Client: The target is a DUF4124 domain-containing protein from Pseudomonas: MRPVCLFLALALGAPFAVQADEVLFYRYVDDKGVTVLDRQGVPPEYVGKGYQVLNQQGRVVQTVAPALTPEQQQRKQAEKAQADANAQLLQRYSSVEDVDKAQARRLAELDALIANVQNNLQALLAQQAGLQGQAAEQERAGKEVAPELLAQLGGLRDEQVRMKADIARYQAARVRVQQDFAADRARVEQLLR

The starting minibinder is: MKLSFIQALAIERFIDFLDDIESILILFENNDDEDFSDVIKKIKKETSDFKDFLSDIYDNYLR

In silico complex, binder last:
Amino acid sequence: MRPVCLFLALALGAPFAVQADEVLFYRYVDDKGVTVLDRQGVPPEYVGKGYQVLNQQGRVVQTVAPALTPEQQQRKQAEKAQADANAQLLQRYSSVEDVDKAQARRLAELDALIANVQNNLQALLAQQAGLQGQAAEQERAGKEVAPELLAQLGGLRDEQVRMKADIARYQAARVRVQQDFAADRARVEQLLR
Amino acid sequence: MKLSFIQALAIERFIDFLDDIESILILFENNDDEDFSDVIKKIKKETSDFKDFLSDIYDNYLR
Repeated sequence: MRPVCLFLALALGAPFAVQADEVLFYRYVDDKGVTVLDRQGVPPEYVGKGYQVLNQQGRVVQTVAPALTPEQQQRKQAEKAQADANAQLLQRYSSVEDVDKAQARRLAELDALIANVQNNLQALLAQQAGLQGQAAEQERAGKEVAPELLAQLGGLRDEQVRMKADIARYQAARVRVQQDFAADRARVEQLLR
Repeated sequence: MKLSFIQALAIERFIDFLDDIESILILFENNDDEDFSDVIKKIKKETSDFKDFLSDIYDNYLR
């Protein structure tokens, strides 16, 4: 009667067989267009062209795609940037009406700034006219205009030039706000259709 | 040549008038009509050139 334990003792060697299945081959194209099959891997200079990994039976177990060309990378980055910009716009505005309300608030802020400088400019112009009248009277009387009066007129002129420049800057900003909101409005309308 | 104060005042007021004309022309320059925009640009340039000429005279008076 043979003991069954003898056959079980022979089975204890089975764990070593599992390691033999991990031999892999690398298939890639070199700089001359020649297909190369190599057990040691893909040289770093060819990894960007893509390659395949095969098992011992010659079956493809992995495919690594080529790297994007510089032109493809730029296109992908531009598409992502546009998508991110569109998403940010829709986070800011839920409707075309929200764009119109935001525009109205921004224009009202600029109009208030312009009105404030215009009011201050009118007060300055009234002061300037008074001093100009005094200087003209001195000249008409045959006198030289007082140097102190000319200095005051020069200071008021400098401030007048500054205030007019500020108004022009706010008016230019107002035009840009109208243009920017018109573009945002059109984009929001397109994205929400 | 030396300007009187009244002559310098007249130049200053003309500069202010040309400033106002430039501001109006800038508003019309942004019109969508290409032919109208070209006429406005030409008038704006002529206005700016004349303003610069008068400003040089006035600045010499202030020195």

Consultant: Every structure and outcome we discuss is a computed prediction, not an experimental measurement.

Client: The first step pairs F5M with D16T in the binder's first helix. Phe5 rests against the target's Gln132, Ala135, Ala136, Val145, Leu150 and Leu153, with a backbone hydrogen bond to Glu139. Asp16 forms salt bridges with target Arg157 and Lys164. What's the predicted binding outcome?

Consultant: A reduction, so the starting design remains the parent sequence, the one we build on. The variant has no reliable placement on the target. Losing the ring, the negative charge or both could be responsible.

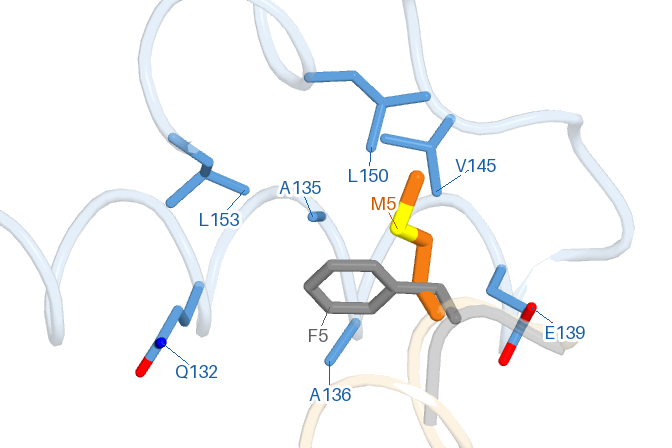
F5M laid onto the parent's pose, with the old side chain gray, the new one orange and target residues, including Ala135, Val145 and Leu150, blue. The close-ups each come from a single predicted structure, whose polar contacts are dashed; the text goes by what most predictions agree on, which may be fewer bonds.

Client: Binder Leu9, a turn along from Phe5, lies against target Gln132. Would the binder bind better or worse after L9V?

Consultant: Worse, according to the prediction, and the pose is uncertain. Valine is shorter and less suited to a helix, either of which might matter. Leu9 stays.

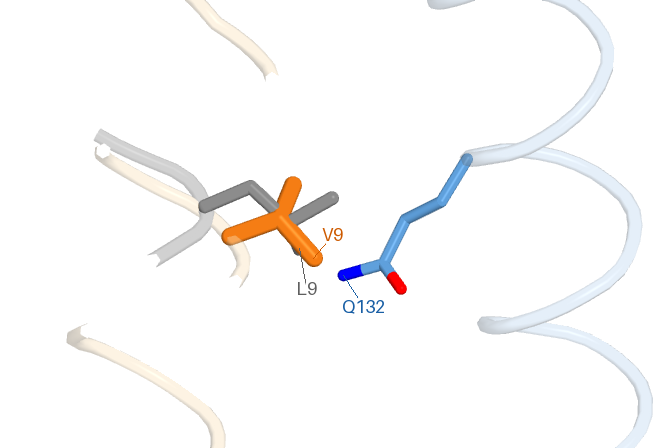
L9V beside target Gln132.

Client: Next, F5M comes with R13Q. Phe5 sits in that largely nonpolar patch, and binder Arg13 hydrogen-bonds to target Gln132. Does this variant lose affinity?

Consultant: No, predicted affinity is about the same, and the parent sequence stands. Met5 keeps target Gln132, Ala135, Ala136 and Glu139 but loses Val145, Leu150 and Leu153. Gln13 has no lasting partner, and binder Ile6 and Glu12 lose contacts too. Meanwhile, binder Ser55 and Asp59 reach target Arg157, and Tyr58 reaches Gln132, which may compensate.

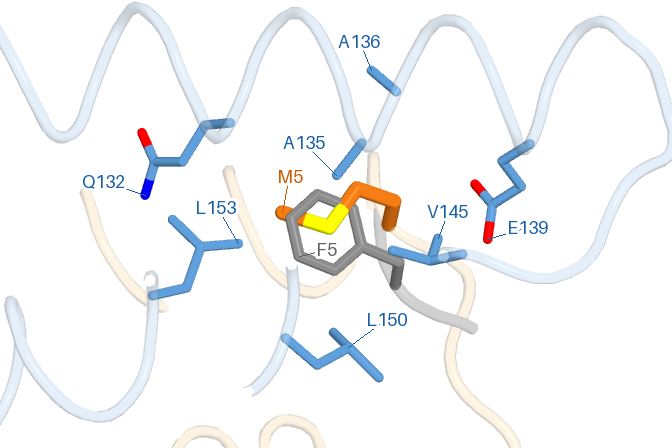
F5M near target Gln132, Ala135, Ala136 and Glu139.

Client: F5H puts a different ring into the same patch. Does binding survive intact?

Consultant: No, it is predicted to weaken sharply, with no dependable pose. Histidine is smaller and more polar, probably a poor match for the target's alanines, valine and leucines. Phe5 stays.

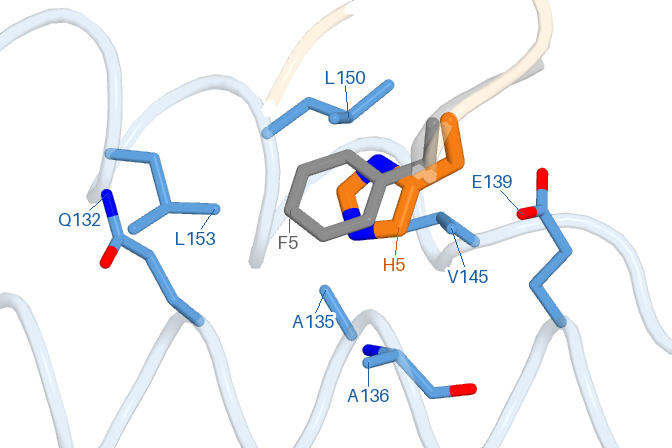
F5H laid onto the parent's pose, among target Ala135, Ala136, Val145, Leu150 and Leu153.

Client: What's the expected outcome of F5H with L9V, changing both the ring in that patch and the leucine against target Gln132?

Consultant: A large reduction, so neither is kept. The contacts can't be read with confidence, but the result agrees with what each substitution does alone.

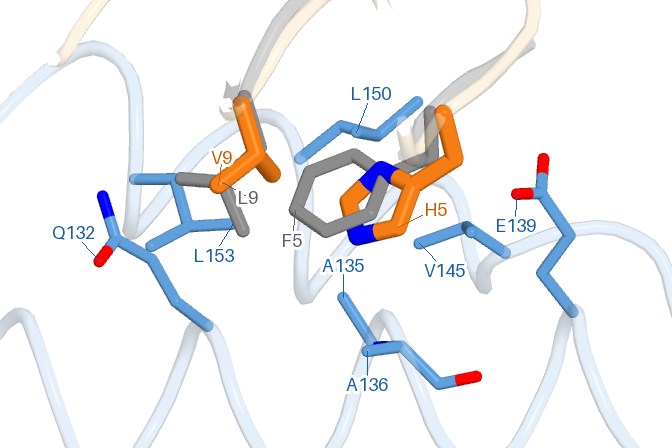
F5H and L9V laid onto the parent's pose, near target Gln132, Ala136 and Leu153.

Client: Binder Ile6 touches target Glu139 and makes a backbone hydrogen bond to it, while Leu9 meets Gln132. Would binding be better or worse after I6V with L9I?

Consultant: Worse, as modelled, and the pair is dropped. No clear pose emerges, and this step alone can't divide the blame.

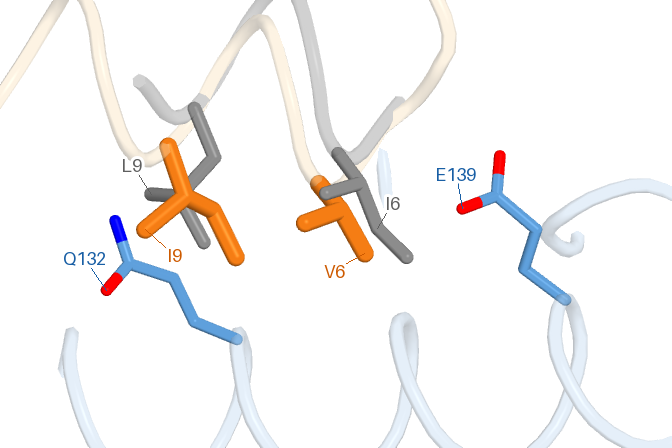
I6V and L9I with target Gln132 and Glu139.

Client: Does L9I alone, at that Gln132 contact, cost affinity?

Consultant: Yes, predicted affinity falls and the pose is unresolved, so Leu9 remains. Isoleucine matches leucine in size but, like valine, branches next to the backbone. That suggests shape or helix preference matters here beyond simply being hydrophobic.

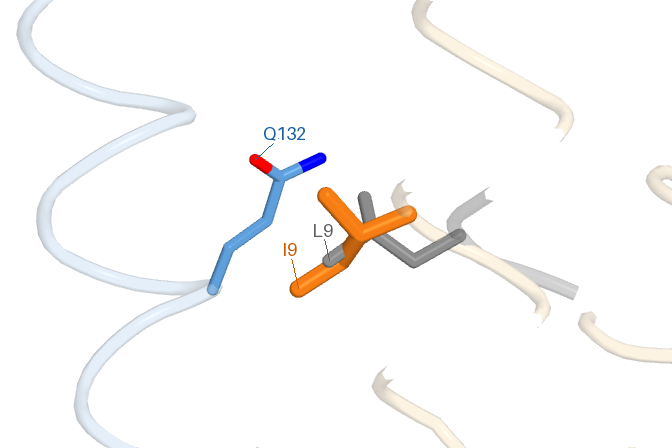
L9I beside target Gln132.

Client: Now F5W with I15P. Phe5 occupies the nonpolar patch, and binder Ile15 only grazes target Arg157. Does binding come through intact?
-- -- --
GOAL OF THE EXERCISE: Where in the listing does the string "remains" appear? Copy every line that has it.

OUTPUT FOR THIS EXERCISE:
Consultant: A reduction, so the starting design remains the parent sequence, the one we build on. The variant has no reliable placement on the target. Losing the ring, the negative charge or both could be responsible.
Consultant: Yes, predicted affinity falls and the pose is unresolved, so Leu9 remains. Isoleucine matches leucine in size but, like valine, branches next to the backbone. That suggests shape or helix preference matters here beyond simply being hydrophobic.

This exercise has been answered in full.